»»

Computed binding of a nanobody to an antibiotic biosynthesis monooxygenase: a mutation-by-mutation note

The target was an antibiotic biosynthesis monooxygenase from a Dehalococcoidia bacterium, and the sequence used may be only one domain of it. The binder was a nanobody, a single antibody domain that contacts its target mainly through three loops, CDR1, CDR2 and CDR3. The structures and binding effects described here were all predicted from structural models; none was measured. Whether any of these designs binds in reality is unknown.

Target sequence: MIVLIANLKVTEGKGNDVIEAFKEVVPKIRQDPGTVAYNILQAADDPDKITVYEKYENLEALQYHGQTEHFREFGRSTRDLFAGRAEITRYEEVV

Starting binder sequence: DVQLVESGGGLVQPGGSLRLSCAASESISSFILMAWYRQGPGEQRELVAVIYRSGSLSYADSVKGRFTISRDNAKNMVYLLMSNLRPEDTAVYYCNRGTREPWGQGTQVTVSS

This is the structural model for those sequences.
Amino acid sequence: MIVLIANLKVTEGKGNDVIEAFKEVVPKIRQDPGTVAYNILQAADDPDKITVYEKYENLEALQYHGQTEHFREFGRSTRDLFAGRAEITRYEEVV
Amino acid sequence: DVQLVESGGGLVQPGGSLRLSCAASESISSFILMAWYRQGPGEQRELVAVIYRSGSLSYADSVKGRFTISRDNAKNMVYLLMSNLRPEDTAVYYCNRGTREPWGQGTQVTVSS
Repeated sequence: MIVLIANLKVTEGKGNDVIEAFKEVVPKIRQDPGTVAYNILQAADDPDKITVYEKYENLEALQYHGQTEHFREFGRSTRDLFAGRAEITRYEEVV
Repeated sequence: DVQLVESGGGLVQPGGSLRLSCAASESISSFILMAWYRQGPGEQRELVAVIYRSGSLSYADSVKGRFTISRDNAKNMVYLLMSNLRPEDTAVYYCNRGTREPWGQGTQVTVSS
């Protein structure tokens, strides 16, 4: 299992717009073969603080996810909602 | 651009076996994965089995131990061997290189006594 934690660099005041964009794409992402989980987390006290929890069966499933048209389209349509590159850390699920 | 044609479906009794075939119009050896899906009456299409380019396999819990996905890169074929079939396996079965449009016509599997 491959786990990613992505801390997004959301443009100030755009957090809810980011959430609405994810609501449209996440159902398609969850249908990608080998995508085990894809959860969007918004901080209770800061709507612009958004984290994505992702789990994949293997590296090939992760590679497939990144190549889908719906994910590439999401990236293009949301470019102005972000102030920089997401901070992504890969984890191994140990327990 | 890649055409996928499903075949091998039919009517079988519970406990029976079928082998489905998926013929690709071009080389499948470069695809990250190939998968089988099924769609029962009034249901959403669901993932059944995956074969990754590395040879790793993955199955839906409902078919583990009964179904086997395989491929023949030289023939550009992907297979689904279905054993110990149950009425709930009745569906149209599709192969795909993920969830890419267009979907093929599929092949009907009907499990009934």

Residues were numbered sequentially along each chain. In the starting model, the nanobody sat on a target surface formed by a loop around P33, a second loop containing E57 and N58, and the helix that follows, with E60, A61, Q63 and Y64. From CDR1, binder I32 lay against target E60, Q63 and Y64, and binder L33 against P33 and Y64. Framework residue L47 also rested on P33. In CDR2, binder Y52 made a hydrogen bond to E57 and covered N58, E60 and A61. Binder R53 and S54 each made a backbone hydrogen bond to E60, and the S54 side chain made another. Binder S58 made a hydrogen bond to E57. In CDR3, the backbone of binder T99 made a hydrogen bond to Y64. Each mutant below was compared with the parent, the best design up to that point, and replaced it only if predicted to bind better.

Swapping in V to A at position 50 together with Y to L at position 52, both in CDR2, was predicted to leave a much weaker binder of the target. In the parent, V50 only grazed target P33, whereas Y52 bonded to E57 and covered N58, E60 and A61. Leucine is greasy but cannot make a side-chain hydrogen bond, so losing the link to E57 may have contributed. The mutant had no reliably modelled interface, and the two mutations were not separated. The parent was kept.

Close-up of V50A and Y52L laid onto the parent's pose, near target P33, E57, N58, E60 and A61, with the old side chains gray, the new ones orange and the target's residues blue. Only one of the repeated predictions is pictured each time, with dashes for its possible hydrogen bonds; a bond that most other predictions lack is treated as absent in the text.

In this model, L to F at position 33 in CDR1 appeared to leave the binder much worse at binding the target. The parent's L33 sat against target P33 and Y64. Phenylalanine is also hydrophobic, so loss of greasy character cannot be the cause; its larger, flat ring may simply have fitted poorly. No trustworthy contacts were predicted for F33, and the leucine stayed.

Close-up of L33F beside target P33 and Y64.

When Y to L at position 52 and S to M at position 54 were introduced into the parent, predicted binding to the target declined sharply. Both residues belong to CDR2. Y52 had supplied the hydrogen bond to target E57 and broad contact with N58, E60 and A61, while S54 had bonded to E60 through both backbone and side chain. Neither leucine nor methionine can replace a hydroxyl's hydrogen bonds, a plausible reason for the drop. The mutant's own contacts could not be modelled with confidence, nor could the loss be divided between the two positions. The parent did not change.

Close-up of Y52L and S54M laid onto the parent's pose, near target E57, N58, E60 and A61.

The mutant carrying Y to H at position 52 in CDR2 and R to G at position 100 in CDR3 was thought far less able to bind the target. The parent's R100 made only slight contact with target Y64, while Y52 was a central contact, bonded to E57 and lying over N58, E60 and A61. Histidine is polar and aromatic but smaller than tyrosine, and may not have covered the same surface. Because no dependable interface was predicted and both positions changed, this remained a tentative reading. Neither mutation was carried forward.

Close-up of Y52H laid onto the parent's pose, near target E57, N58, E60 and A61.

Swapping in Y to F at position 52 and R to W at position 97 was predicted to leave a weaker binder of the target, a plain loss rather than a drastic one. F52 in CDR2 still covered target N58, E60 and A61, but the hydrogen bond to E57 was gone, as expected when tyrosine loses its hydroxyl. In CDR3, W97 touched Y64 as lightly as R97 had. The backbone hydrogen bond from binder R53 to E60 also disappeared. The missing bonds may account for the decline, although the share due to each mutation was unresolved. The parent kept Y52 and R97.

««
»»

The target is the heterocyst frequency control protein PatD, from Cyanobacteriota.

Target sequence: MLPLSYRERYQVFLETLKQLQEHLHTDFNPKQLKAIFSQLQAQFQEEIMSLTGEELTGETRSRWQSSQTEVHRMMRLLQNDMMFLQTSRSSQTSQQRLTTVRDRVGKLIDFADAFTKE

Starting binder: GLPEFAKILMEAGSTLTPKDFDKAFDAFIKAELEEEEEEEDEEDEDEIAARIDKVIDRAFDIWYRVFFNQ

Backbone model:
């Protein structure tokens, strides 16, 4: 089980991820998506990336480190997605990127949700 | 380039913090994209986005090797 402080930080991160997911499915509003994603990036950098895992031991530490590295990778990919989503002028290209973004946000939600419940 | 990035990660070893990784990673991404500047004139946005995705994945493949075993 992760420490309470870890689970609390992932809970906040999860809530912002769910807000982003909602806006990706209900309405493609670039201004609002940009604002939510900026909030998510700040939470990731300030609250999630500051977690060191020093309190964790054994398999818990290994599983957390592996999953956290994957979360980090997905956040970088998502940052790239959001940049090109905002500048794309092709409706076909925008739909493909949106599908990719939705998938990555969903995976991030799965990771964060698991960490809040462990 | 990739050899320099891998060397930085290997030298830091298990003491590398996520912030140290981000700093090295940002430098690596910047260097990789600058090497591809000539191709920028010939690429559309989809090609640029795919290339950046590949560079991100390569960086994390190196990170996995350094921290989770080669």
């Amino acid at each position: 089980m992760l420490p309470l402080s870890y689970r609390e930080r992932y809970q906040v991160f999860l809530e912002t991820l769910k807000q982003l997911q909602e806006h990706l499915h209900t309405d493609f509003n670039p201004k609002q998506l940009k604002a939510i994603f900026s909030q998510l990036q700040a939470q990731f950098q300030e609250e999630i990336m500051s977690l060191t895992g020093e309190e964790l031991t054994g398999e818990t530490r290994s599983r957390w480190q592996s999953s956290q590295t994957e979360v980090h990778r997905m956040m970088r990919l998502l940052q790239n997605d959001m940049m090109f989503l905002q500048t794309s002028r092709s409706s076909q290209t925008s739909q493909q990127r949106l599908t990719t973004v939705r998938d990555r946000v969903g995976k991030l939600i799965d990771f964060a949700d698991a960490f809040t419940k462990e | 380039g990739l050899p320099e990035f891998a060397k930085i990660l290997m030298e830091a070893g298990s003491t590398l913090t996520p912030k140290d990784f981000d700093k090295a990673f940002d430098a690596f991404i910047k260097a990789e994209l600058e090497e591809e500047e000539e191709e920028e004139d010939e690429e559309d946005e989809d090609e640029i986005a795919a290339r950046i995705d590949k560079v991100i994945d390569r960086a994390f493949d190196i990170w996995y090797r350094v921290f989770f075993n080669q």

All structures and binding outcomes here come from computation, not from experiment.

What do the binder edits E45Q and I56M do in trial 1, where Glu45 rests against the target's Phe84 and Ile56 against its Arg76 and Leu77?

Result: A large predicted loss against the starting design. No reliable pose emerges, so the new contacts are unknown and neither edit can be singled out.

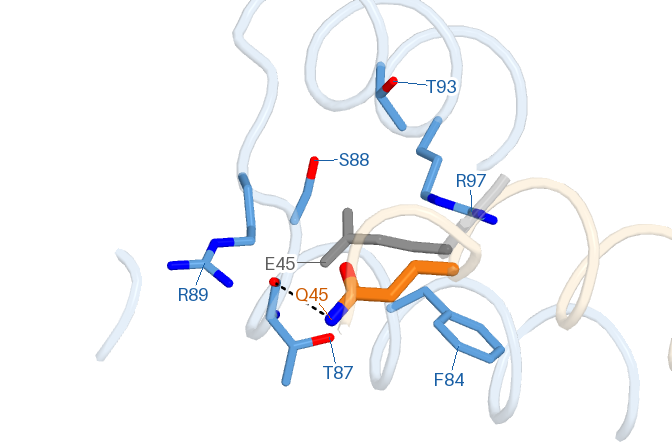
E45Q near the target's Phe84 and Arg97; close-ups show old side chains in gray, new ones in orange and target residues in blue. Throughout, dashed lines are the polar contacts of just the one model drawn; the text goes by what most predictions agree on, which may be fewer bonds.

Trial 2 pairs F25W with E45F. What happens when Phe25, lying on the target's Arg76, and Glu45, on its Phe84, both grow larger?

««

§ **PROBLEM DESCRIPTION**
Search the lines above for the string "predictions", then show every one that has it.

§ **ANSWER TO THIS EXERCISE**
Close-up of V50A and Y52L laid onto the parent's pose, near target P33, E57, N58, E60 and A61, with the old side chains gray, the new ones orange and the target's residues blue. Only one of the repeated predictions is pictured each time, with dashes for its possible hydrogen bonds; a bond that most other predictions lack is treated as absent in the text.
E45Q near the target's Phe84 and Arg97; close-ups show old side chains in gray, new ones in orange and target residues in blue. Throughout, dashed lines are the polar contacts of just the one model drawn; the text goes by what most predictions agree on, which may be fewer bonds.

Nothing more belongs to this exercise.